Meet the Heat (or, The Wicked Chillies Ballad)

poem by Geoffrey McSkimming , illustrated by Greg Holfeld

Learning intention

I am learning to communicate effectively for a variety of purposes using increasingly challenging ideas so that I can share my ideas and justify my opinions.

Success criteria

  • I can identify the opinion put forth in a poem.
  • I can discuss my ideas with my group.
  • I can provide reasons for my choices.
  • I can present my opinions in a poem.

Prior to reading Meet the Heat (or, The Wicked Chillies Ballad) discuss students’ views about eating chilies. Students will most likely love or hate them. Allow time for students to share ideas in favour of and against eating chilies.

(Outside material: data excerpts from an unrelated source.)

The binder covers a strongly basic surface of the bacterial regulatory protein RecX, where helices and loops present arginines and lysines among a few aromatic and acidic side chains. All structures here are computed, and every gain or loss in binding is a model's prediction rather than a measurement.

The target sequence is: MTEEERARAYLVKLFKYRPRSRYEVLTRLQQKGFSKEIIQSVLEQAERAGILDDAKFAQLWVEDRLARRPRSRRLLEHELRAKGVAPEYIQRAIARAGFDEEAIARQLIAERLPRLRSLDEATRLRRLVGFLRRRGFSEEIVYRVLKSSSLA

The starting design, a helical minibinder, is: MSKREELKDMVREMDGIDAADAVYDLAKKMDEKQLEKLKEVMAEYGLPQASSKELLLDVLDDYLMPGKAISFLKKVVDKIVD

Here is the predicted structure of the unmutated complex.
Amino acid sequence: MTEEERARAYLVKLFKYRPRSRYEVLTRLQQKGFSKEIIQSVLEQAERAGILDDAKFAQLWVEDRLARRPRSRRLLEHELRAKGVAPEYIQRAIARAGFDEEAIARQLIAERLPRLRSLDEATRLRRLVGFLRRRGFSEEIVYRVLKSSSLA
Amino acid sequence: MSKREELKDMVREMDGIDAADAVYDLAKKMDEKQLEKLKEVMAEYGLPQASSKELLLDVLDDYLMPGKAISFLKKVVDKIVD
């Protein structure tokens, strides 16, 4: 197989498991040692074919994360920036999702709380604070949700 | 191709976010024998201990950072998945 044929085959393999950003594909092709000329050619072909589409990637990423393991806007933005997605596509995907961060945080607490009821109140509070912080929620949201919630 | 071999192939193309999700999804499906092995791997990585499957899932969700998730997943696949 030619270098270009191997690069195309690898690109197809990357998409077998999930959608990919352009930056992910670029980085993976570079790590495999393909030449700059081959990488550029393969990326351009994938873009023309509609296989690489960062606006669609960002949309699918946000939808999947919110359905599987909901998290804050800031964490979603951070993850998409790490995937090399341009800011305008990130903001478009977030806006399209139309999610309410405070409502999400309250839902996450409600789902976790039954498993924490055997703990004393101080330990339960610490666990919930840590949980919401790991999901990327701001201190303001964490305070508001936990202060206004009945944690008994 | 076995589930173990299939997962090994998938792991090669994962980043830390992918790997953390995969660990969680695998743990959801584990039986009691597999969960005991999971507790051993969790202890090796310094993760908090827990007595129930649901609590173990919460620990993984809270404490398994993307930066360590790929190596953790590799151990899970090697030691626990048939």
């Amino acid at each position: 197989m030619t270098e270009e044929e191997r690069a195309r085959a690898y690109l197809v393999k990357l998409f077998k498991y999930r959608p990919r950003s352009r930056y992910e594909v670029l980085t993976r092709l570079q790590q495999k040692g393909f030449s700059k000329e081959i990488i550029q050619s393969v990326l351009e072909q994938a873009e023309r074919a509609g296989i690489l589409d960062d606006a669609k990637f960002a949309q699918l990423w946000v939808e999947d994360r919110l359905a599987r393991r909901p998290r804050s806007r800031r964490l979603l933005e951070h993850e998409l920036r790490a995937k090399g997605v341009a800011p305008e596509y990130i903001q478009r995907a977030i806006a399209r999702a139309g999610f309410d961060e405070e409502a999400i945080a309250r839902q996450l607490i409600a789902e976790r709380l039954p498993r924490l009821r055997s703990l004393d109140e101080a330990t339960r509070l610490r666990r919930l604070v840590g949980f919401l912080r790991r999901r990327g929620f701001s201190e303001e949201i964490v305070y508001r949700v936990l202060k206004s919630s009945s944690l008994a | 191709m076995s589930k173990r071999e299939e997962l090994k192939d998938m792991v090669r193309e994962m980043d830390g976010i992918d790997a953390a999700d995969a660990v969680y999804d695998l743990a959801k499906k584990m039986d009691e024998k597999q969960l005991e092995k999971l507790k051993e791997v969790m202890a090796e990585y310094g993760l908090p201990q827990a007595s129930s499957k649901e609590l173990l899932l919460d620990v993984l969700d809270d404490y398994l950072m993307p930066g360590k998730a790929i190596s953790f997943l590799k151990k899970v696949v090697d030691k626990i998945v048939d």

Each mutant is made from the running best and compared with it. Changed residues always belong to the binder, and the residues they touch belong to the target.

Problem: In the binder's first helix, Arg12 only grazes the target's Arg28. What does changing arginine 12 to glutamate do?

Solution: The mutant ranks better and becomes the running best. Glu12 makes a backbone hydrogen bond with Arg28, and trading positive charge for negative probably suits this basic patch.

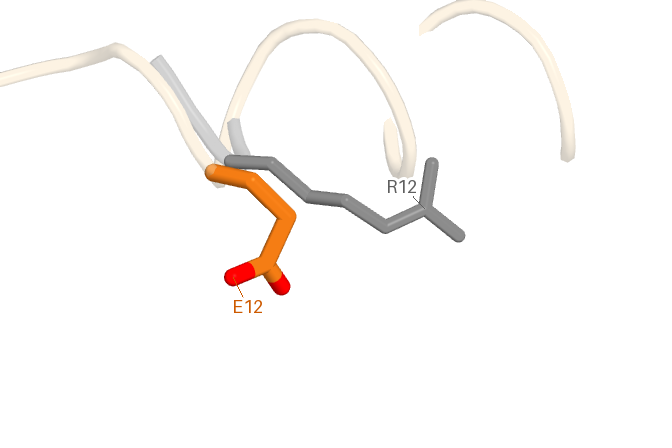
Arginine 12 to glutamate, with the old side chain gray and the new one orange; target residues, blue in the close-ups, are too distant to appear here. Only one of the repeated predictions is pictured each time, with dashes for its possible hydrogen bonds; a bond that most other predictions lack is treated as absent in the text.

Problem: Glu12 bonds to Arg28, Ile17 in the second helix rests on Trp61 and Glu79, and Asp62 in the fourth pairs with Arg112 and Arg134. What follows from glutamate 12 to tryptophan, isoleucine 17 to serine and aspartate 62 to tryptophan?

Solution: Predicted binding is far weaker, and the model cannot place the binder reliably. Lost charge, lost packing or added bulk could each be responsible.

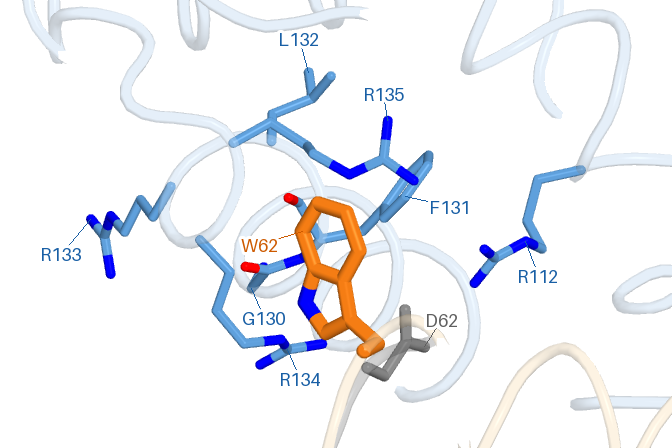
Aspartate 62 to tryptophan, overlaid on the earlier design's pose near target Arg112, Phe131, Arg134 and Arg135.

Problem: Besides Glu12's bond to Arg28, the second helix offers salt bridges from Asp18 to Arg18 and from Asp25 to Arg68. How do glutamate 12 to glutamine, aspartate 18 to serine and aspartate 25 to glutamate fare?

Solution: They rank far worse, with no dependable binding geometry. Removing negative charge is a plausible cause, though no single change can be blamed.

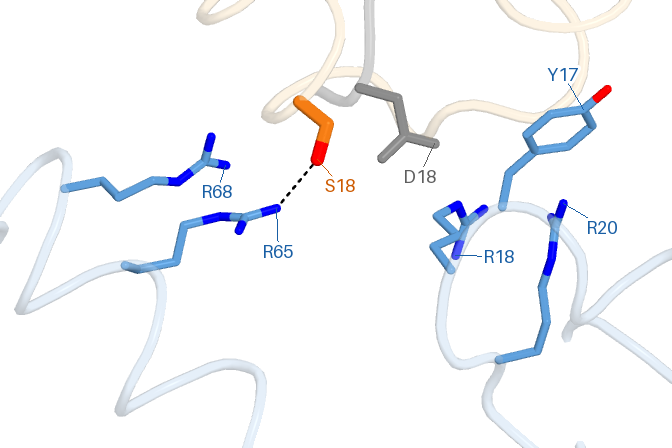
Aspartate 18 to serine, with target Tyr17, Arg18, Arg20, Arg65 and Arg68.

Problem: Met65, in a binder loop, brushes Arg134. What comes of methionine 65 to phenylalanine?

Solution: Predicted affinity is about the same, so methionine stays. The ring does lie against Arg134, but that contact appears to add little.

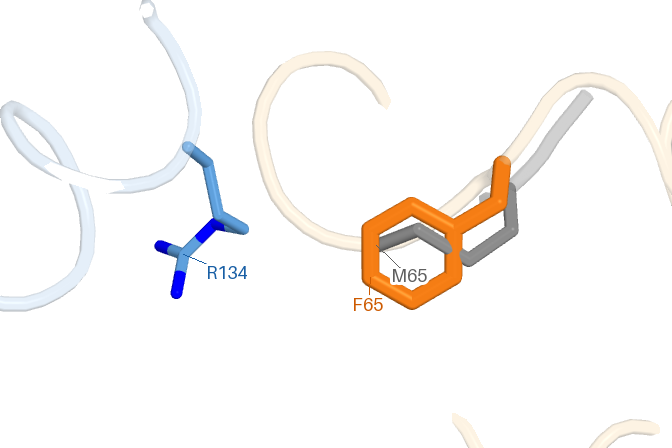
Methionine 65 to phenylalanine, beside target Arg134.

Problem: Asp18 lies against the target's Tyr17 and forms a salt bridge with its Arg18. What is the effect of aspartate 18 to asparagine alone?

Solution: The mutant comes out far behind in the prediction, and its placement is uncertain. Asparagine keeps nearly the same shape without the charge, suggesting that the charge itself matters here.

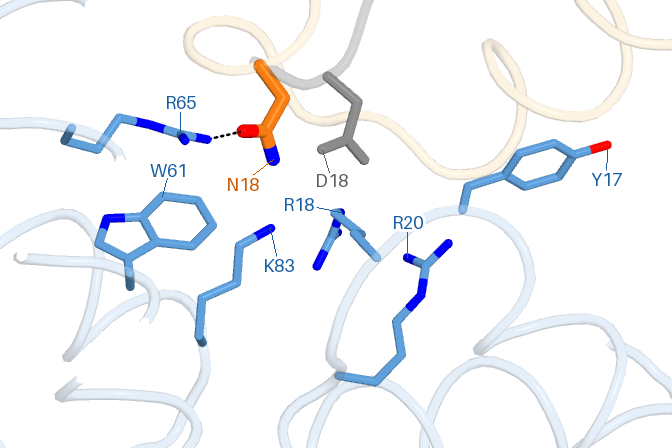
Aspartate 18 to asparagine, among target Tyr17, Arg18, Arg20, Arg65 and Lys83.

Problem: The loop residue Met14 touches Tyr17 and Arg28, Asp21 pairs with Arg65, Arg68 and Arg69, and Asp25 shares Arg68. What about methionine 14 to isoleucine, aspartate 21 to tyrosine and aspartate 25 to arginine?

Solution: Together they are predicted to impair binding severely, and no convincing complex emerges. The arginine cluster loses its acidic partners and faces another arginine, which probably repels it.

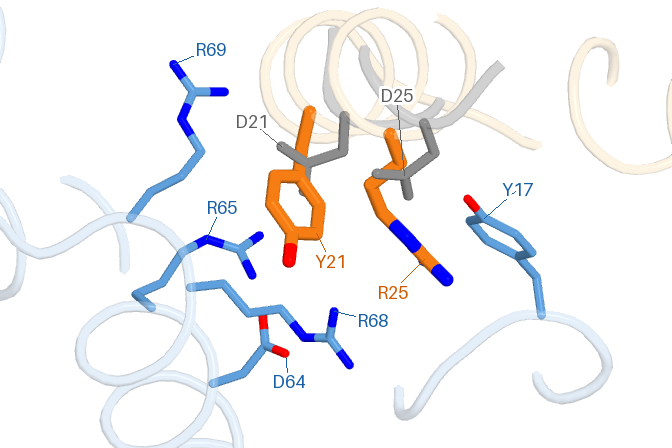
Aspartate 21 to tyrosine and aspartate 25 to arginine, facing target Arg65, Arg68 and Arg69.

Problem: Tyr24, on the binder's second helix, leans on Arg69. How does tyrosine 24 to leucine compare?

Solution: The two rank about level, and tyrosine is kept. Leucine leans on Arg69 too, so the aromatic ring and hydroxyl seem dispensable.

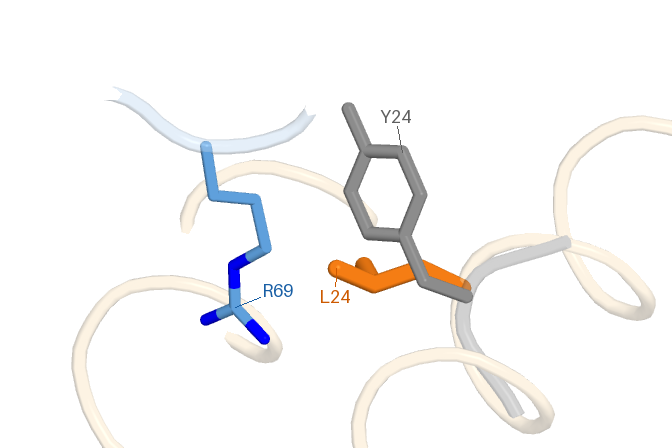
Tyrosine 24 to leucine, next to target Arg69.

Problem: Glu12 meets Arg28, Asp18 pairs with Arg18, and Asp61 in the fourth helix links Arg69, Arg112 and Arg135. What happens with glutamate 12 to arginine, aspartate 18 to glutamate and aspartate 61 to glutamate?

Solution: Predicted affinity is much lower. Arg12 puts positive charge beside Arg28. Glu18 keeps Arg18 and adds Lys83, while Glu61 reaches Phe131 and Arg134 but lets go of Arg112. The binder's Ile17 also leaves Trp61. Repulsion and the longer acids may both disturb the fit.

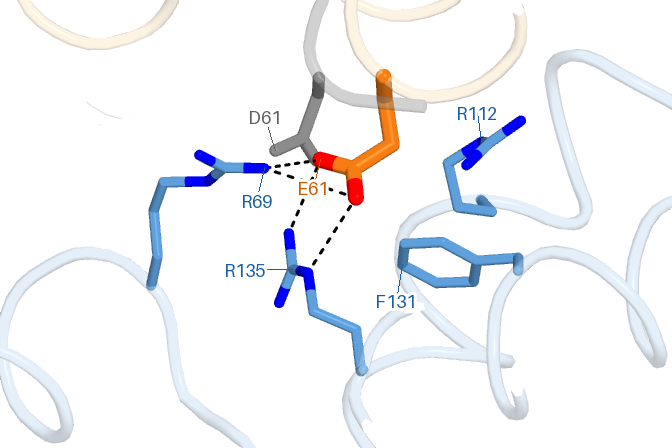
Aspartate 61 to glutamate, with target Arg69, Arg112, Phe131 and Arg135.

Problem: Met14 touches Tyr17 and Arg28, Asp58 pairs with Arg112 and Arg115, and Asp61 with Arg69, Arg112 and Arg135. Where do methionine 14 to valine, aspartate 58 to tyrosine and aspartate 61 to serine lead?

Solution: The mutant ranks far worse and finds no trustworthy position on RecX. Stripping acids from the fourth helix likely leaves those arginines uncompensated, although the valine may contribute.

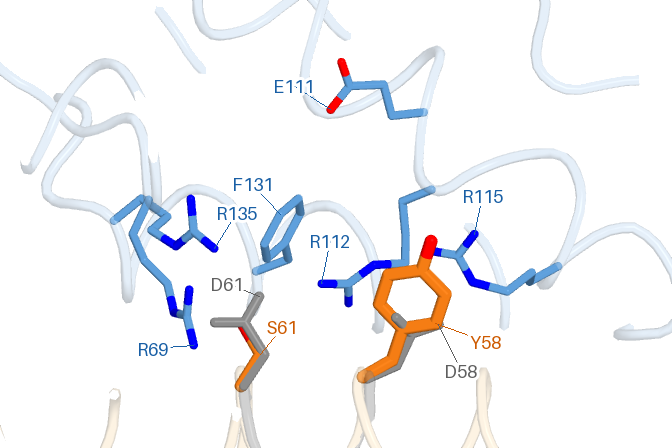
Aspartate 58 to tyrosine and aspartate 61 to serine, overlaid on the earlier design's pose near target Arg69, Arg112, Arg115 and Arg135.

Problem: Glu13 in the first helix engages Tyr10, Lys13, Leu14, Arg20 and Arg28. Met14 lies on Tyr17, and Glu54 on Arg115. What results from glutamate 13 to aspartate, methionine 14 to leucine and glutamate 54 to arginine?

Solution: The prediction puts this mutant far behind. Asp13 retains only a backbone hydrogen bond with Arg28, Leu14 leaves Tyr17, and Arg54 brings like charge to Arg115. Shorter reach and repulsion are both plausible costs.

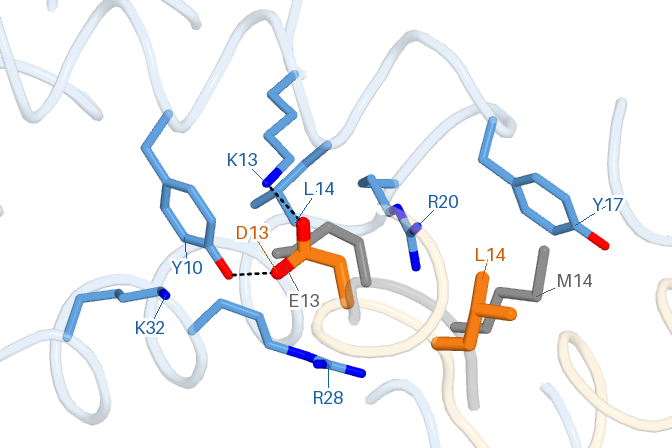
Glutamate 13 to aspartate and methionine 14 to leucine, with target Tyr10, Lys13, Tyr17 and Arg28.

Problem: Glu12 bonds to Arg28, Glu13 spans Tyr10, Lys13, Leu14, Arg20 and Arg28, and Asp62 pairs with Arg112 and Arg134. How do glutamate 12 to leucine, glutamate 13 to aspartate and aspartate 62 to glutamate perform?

Read Meet the Heat (or, The Wicked Chillies Ballad). Identify the opinion put forth in the poem (that people should eat chilies as they are a delicious treat). Discuss how the poet presents this information (by using humour, an informal style and personification). Identify examples of language that reveal the style, for example:

-we’re a sizzling, sensational treat

Put us in your salad
for a searing and interesting meal.

Listen to the song Avocado by Vegetable Plot. Emphasise that this is another example of a humorous text that features a fruit. Discuss other types of food that students may have strong feelings about, such as fish, pickles, broccoli.

As a class select one of these ideas, for example fish. Inform students that they will be composing a poem to be performed orally to share their opinions about eating fish. Discuss factual information about eating fish, for example, it contains omega 3, it is a healthy protein source, it contains many vitamins and minerals.

Discuss students’ opinions about fish, reminding students that it is important to respect the ideas of others when sharing our own opinion. List reasons why students like and dislike eating fish on the board. Ideas include: it is tasty, it’s great with chips, it is nice in sauce and for reasons why students may dislike eating fish, it smells strange, it tastes odd, it is a funny texture. Tell students that they do not need to follow a rhyming pattern and that instead the focus is on outlining the ideas of their group in a fun way. Collaboratively compose a poem outlining one view on eating fish, for example that it is not tasty. A sample response is:

Oh fish, why are you on my dish,

You taste so bad, like rubbish,

If only my mum would look away,

You’d end up in the bin, hooray!

Place students in groups with others who hold similar views. Instruct students to work with their group to compile a list of reasons why they feel they like/dislike eating fish. Tell students that once they have discussed their ideas that they should compose their own poems about eating fish, to outline their opinions.

Once complete, allow time for students to share their poems with another group.